▶ Instructions for the task: Pull every line containing "forms" out of the material below.

▶ Materials provided:
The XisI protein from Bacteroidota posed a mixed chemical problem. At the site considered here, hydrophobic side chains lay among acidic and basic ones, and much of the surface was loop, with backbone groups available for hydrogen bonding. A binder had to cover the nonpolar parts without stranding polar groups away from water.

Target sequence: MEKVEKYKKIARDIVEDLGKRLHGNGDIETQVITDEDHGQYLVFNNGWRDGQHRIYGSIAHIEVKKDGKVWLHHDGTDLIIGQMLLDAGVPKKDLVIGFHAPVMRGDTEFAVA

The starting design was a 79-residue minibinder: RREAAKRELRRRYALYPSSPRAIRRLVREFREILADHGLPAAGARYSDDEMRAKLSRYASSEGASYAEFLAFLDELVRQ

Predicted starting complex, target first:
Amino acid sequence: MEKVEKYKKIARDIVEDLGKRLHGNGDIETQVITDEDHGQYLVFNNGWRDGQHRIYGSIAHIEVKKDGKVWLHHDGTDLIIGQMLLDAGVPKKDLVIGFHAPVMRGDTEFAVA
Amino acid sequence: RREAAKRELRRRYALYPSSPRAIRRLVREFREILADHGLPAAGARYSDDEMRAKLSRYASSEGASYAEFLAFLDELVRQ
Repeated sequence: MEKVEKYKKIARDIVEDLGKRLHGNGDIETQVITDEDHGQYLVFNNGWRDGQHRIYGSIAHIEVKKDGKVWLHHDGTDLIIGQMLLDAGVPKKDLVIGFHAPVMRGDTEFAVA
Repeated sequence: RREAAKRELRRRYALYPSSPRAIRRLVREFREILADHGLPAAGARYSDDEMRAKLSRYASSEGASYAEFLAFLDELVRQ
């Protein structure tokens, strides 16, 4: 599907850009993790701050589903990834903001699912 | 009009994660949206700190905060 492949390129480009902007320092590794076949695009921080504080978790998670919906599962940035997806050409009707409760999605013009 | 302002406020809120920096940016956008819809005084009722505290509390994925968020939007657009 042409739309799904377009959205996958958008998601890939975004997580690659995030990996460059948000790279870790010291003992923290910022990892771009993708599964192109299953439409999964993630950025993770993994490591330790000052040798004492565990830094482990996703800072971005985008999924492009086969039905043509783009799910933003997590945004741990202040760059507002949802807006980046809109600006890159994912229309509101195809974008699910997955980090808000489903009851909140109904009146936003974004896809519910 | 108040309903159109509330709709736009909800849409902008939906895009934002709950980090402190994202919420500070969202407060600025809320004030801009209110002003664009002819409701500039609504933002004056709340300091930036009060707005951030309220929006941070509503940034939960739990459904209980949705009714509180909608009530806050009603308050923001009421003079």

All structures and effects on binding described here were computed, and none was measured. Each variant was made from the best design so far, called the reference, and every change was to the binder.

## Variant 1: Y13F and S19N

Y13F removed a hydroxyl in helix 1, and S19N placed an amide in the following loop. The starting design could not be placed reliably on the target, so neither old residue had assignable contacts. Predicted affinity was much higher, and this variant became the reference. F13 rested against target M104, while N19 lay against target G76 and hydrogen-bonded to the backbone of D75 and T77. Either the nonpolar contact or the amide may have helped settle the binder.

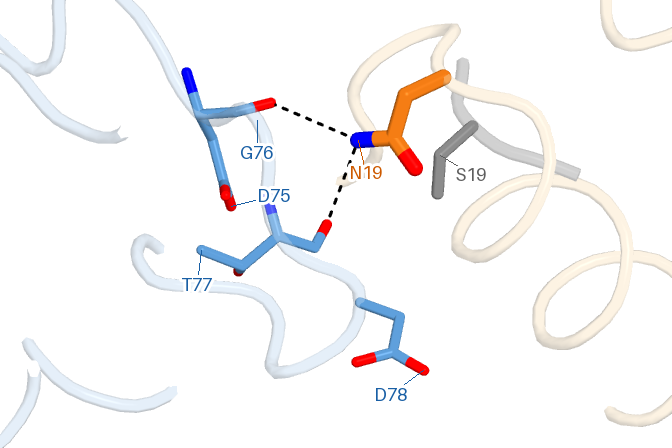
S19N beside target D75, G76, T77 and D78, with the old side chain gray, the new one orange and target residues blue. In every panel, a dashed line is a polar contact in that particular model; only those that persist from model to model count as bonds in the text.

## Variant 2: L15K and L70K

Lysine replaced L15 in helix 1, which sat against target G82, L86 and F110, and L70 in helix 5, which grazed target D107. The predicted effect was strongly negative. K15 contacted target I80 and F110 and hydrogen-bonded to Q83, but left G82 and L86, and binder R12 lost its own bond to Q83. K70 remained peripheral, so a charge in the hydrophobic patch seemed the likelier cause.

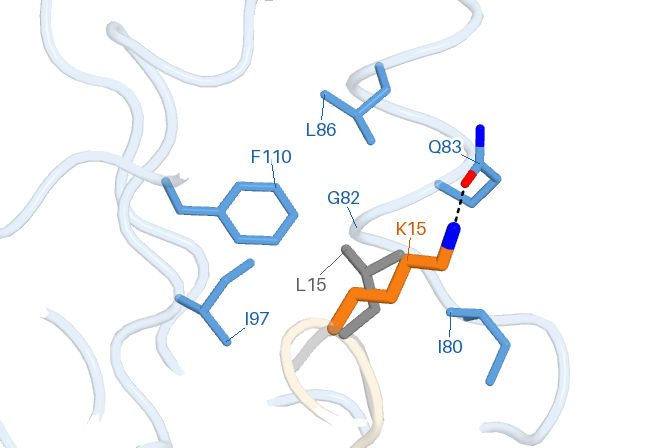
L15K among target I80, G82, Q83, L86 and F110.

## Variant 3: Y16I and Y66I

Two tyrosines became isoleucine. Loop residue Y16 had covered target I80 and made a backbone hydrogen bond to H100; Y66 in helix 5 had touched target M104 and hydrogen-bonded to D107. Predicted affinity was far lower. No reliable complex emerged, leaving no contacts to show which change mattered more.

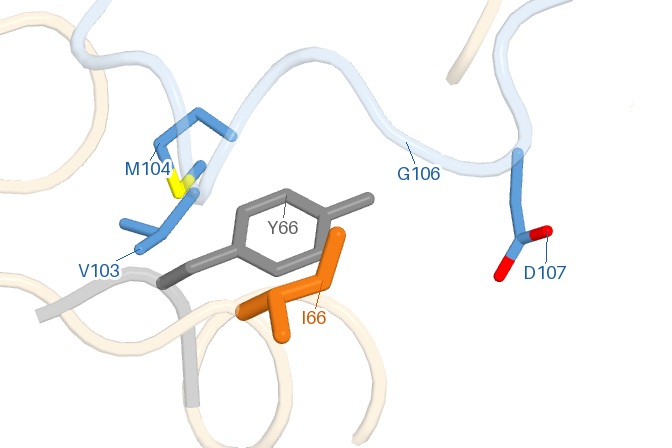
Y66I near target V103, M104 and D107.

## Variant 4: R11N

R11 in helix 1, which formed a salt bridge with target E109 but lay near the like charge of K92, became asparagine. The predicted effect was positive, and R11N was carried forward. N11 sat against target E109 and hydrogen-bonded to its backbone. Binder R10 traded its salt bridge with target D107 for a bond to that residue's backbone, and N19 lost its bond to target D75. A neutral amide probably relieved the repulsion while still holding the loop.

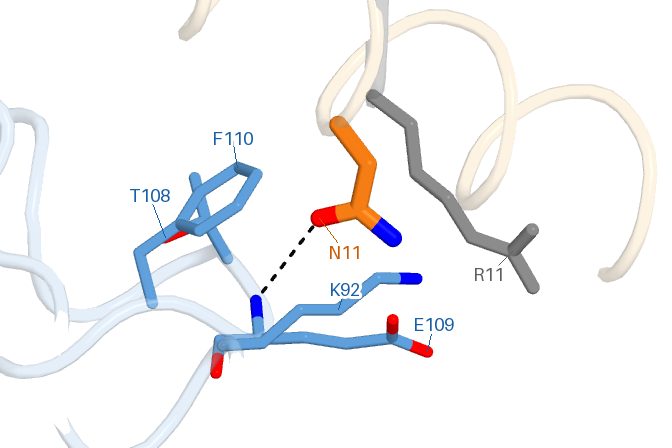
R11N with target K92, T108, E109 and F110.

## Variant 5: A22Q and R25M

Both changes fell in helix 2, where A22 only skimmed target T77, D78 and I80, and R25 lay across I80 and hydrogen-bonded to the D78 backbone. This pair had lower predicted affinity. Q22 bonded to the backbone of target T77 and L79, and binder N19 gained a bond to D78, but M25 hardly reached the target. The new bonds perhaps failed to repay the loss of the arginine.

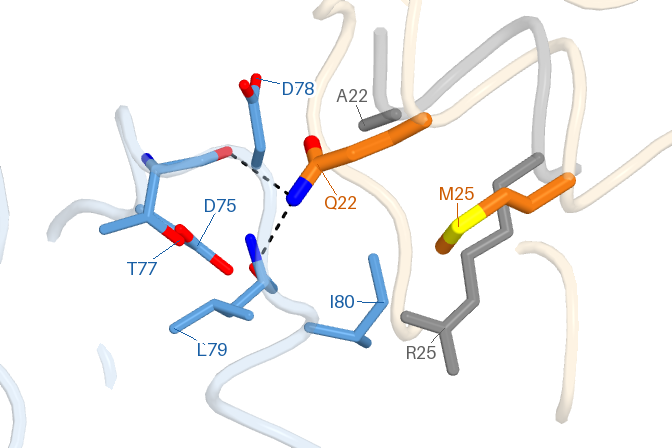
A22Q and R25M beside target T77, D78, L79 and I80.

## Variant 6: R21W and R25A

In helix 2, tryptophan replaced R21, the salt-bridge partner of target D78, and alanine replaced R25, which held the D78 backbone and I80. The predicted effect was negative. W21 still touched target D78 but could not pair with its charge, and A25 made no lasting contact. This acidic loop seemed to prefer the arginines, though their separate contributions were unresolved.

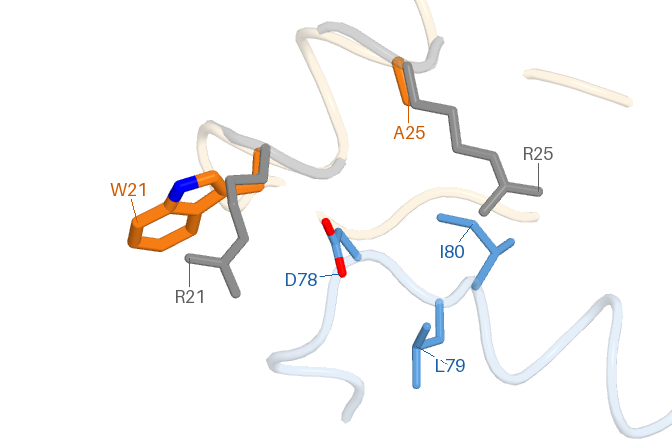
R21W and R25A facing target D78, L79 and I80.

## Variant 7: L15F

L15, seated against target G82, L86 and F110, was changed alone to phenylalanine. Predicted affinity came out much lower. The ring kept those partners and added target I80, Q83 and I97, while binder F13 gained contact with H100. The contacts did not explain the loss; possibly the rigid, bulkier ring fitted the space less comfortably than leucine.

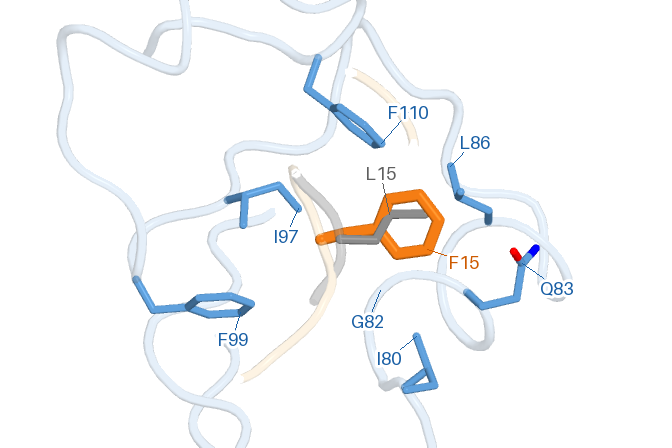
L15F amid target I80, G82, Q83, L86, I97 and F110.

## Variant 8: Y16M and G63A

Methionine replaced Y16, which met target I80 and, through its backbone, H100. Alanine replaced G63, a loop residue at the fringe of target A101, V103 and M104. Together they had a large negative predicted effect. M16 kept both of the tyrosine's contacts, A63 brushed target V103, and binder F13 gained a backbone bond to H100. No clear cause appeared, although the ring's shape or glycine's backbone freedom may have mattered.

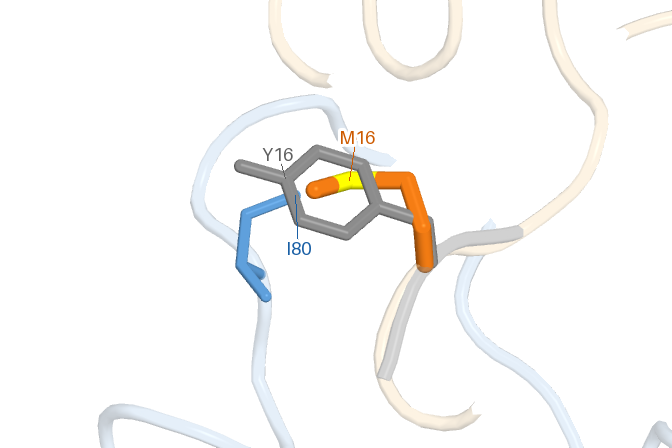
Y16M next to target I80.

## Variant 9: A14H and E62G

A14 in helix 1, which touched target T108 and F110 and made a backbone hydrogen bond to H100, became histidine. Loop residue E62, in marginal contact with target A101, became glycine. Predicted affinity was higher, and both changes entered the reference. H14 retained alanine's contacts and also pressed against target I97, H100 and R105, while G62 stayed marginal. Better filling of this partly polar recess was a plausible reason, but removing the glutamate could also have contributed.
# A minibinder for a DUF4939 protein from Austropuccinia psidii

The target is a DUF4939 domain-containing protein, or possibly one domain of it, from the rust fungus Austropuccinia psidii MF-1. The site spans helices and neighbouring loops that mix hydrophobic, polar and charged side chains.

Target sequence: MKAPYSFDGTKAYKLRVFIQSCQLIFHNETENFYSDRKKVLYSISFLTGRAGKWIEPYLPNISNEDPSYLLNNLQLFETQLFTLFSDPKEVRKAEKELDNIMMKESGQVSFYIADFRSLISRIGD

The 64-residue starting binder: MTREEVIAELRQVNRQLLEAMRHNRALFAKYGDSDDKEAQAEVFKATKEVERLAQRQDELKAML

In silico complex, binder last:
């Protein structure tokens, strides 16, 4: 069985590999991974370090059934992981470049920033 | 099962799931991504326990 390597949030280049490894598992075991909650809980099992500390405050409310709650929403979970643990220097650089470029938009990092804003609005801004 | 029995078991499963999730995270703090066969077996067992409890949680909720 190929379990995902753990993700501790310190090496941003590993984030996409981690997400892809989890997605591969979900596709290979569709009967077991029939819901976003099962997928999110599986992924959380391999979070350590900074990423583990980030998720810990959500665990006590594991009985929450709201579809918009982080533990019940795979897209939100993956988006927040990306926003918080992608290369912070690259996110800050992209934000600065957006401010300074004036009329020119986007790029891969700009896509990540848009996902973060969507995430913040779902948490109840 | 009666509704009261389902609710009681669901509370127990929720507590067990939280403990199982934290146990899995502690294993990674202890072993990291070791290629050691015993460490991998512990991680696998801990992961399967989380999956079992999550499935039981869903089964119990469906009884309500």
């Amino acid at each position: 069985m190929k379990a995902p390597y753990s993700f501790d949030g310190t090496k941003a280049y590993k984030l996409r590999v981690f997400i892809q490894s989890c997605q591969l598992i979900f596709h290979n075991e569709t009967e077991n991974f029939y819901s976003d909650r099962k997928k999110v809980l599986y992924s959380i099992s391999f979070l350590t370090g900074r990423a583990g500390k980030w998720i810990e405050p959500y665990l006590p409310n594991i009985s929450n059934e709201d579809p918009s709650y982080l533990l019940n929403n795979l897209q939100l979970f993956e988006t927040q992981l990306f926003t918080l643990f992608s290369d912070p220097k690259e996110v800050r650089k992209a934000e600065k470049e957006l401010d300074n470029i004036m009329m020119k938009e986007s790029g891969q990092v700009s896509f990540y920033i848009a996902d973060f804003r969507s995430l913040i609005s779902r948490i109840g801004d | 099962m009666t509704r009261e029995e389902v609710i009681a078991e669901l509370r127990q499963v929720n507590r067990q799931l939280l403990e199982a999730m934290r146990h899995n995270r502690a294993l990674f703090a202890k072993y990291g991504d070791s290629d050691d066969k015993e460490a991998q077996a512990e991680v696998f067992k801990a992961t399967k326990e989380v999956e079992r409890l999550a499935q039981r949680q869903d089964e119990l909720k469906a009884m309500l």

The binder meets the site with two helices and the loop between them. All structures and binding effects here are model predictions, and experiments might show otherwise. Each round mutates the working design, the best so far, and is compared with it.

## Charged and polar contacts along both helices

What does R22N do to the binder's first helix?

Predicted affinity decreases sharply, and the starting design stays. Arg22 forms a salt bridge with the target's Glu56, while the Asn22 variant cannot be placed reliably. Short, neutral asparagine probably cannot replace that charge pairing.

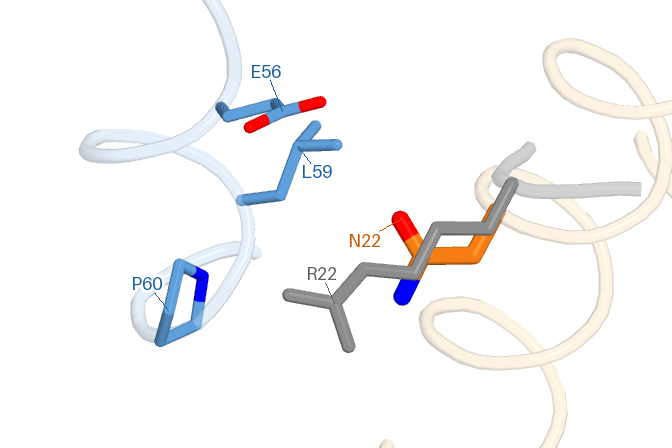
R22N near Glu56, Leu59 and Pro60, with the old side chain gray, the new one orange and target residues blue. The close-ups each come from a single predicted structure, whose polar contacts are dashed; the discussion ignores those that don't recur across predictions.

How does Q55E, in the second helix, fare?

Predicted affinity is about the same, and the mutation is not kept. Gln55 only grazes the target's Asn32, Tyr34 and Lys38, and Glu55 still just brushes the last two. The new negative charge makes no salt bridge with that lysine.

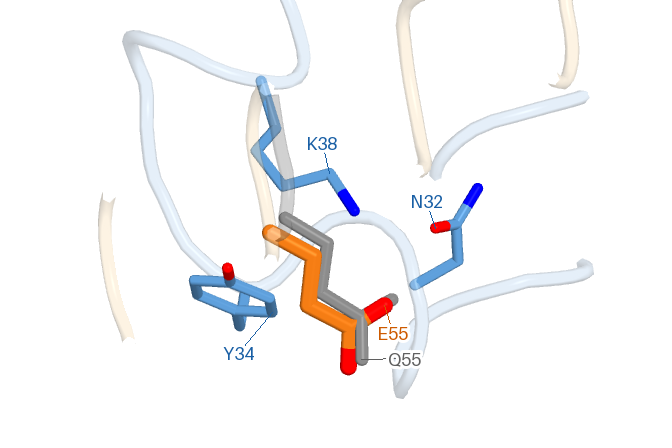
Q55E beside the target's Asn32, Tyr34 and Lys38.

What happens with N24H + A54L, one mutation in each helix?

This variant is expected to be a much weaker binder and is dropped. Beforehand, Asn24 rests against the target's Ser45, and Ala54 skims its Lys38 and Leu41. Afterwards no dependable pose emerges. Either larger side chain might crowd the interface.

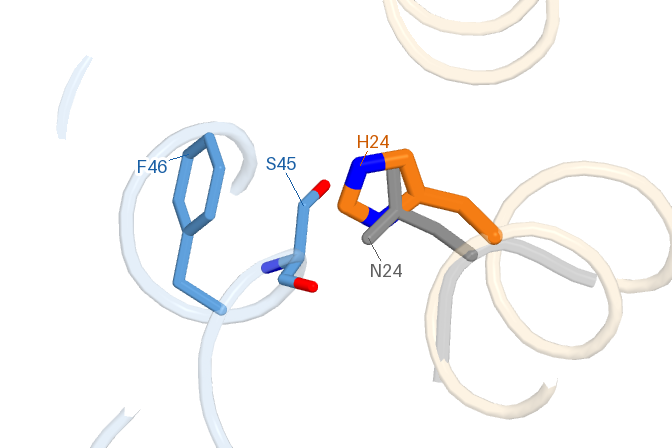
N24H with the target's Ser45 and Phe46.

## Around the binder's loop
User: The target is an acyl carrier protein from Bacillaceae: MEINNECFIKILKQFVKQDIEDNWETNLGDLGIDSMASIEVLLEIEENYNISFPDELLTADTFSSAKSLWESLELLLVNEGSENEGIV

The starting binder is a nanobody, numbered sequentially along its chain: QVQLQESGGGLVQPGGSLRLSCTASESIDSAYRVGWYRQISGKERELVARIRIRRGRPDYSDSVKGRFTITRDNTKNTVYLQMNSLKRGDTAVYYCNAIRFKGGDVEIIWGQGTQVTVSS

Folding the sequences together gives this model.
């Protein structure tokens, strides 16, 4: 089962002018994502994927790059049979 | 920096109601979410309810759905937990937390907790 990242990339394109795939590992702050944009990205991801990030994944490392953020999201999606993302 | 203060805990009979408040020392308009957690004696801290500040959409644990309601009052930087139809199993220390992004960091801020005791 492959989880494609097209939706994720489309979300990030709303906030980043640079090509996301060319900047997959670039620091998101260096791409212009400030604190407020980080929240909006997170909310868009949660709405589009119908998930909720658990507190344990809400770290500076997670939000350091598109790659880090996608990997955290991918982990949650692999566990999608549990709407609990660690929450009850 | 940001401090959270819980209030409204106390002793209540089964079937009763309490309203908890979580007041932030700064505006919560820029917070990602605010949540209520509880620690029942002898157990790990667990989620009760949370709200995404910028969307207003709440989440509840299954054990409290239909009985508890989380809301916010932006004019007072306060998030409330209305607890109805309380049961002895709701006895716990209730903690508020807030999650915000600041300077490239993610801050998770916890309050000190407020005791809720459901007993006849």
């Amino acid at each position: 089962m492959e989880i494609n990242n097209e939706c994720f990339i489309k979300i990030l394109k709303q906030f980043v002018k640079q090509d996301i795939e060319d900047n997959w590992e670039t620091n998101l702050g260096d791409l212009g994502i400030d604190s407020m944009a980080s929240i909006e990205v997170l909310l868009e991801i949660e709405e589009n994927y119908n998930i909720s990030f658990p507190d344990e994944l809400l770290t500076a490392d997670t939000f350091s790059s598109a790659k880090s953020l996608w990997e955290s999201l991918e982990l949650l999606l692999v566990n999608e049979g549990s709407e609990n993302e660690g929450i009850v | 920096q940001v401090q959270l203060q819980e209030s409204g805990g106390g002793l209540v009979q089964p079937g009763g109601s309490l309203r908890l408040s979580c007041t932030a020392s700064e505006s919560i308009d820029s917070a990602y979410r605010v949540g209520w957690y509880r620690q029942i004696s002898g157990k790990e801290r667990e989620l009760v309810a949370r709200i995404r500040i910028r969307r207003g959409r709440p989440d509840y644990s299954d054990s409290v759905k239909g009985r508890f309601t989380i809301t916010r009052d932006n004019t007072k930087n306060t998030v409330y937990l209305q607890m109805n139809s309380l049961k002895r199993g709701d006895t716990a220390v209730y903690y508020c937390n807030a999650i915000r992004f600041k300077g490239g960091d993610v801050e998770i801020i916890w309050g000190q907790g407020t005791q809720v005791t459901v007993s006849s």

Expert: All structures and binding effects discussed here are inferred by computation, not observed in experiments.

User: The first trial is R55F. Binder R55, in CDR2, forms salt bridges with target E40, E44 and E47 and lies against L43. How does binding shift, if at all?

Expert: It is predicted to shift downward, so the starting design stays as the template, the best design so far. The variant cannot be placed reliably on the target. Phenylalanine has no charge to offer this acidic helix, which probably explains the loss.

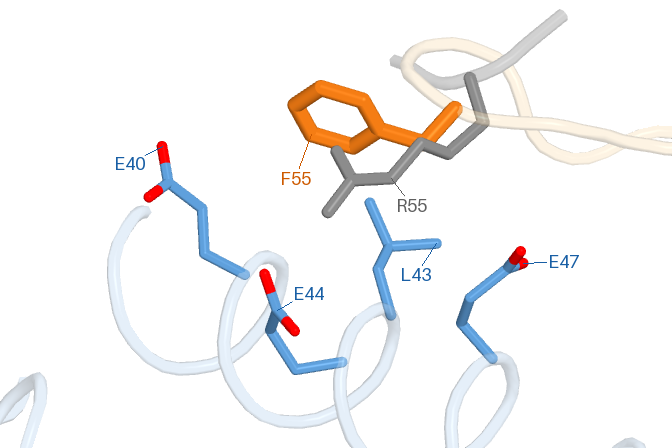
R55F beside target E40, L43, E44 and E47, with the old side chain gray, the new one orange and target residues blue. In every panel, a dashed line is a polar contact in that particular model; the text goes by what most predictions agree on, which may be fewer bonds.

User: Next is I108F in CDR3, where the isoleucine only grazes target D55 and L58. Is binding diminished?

▶ Result for this exercise:
Predicted affinity decreases sharply, and the starting design stays. Arg22 forms a salt bridge with the target's Glu56, while the Asn22 variant cannot be placed reliably. Short, neutral asparagine probably cannot replace that charge pairing.
User: The first trial is R55F. Binder R55, in CDR2, forms salt bridges with target E40, E44 and E47 and lies against L43. How does binding shift, if at all?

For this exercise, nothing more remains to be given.